Für mich Grund genug, das Gespräch mit den direkt betroffenen Imkern zu suchen. Am 23. Mai 2026 hatte ich Gelegenheit mit dem Vorsitzenden des ältesten Imkervereins Deutschlands, dem Imkerverein Straelen, Herrn Michael Verheyen und Kolleg*innen zu sprechen.
In einer eindrucksvollen Präsentation wurde die aktuelle Situation rund um die Ausbreitung der Asiatische Hornisse am Niederrhein vorgestellt. Die Art ist inzwischen flächendeckend verbreitet und schon jetzt – ganz am Anfang der Saison – liegen für 2026 über 90 Nestfunde im Kreis Kleve vor; eine vierstellige Zahl wird für dieses Jahr erwartet.
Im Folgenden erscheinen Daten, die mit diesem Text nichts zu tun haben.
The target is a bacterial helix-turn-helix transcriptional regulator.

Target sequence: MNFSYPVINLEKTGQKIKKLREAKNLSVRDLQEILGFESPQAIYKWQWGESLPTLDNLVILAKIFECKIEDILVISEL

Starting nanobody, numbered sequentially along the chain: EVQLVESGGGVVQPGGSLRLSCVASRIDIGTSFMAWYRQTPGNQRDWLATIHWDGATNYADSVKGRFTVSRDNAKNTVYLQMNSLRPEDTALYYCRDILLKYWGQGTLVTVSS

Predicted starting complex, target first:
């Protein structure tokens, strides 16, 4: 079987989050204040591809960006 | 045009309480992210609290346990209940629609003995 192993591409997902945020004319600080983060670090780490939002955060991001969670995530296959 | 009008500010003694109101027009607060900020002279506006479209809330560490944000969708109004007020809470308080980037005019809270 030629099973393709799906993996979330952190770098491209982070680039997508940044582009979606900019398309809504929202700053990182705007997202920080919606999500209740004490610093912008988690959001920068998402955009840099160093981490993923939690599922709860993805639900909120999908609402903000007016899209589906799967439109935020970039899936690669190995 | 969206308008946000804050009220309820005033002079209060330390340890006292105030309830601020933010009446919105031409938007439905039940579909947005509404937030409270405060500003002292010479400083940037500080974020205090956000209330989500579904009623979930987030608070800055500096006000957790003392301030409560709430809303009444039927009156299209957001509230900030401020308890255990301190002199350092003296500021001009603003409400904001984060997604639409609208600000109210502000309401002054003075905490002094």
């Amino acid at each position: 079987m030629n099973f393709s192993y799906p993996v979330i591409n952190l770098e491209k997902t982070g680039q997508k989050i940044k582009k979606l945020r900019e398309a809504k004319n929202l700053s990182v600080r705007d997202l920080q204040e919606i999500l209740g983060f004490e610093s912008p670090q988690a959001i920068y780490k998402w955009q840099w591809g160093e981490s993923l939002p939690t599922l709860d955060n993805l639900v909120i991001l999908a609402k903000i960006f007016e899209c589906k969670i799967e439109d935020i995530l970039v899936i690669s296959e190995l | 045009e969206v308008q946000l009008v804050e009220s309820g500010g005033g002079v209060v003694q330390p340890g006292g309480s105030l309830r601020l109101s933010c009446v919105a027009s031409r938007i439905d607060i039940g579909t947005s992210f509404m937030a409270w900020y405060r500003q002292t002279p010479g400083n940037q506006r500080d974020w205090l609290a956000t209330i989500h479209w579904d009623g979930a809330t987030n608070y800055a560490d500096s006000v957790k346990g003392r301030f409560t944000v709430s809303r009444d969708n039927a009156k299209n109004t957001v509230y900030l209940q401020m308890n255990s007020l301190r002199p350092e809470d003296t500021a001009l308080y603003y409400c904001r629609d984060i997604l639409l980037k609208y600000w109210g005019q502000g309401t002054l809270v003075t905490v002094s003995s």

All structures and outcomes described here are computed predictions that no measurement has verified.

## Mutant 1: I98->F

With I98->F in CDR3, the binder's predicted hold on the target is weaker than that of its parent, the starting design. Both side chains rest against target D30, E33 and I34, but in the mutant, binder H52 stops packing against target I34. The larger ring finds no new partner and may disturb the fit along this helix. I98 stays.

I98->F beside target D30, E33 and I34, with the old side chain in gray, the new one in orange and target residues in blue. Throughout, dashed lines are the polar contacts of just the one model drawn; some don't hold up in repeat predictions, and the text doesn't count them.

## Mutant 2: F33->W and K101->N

Speziell ausgebildete Imker haben sich zu einer Arbeitsgruppe zusammengefunden, die mit hohem persönlichem Einsatz die Nestentfernung vornehmen. Wir haben das ganz konkret über die weitere notwendige Unterstützung gesprochen – so zum Beispiel die bessere finanzielle Förderung von Schutzkleidung und Lanzen zur Bekämpfung. Da viele Sekundärnester oft sehr hoch (25 Meter) in Bäumen hängen, bedarf es sehr langer und stabiler Lanzen, um an die Nester zu kommen.
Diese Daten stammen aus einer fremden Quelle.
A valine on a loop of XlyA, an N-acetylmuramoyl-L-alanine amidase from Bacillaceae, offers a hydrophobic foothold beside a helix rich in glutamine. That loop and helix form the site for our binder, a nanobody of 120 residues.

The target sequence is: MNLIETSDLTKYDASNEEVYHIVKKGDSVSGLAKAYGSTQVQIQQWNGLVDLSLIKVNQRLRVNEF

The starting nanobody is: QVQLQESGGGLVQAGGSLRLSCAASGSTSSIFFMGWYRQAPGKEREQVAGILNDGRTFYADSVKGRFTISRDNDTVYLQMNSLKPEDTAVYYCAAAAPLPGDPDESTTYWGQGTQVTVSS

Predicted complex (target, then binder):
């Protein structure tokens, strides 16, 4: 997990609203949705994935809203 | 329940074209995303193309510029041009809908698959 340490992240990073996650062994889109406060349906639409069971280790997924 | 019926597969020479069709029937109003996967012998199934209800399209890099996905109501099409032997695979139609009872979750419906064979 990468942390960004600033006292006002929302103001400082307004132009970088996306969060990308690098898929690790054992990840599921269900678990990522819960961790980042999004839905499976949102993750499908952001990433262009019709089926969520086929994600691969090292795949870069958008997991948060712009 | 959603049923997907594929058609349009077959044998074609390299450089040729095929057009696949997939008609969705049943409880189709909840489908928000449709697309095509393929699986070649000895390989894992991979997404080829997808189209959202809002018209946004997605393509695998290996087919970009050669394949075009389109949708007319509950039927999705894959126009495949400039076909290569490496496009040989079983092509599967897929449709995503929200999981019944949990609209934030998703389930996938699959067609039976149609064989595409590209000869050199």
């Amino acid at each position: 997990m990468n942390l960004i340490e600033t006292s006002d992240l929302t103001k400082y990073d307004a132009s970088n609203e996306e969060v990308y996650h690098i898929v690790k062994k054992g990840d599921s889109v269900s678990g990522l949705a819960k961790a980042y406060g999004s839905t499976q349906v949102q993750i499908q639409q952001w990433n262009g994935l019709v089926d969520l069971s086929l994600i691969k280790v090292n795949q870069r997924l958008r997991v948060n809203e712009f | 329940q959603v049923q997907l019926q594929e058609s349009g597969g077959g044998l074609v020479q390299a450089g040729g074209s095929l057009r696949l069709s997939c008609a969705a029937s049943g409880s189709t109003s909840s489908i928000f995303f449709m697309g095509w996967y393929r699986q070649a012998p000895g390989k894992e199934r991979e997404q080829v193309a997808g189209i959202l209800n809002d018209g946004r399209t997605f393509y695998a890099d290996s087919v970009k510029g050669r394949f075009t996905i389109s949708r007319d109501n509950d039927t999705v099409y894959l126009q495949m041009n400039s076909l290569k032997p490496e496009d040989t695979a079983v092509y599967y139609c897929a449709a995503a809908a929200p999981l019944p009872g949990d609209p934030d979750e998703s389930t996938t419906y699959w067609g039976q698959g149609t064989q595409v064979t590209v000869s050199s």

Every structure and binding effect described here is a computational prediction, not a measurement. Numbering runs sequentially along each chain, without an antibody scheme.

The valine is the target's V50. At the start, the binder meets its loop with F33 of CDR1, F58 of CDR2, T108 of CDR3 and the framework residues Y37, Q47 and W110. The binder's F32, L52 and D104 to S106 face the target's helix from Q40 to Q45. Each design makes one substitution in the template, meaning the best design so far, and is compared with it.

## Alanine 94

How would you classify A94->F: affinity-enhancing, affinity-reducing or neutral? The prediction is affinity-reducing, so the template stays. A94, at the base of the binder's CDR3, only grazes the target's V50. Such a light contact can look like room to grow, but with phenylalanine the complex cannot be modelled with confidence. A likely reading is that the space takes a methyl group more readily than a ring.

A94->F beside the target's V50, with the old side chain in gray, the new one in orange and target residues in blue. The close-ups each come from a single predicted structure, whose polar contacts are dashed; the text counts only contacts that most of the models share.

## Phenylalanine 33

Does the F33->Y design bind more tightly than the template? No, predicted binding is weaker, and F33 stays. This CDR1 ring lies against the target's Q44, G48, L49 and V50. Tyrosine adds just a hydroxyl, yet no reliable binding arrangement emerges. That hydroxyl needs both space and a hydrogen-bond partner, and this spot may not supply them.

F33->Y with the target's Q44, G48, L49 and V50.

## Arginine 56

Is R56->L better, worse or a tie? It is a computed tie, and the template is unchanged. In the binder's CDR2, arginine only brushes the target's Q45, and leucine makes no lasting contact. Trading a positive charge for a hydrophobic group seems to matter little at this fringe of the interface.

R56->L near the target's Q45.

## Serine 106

Gleichzeitig ist klar, dass die Asiatische Hornisse sich fest etabliert hat und nicht mehr auszurotten ist. Es geht also darum, Gefahrenpunkte wie Bienenstöcke, Schulen und Kindergärten zu schützen und Nester in deren Umgebung zu entfernen. Es bleibt zu hoffen, dass sich in den nächsten Jahren auch natürliche Feinde wie zum Beispiel der Wespenbussard auf die Asiatische Hornisse einstellen und zu deren Reduzierung beitragen.
Ein weiteres Gesprächsthema waren weitere Gefährdungen der Honigbienen und Wildinsekten. Dazu gehören vor allem die verbreitete Anwendung von Pestiziden, die zu den am meisten unterschätzen Umweltgefahren unserer Zeit gehören; Hintergrundinformationen dazu finden sich hier.
Den engagierten Imker*innen gilt ein großer Dank für ihre Arbeit.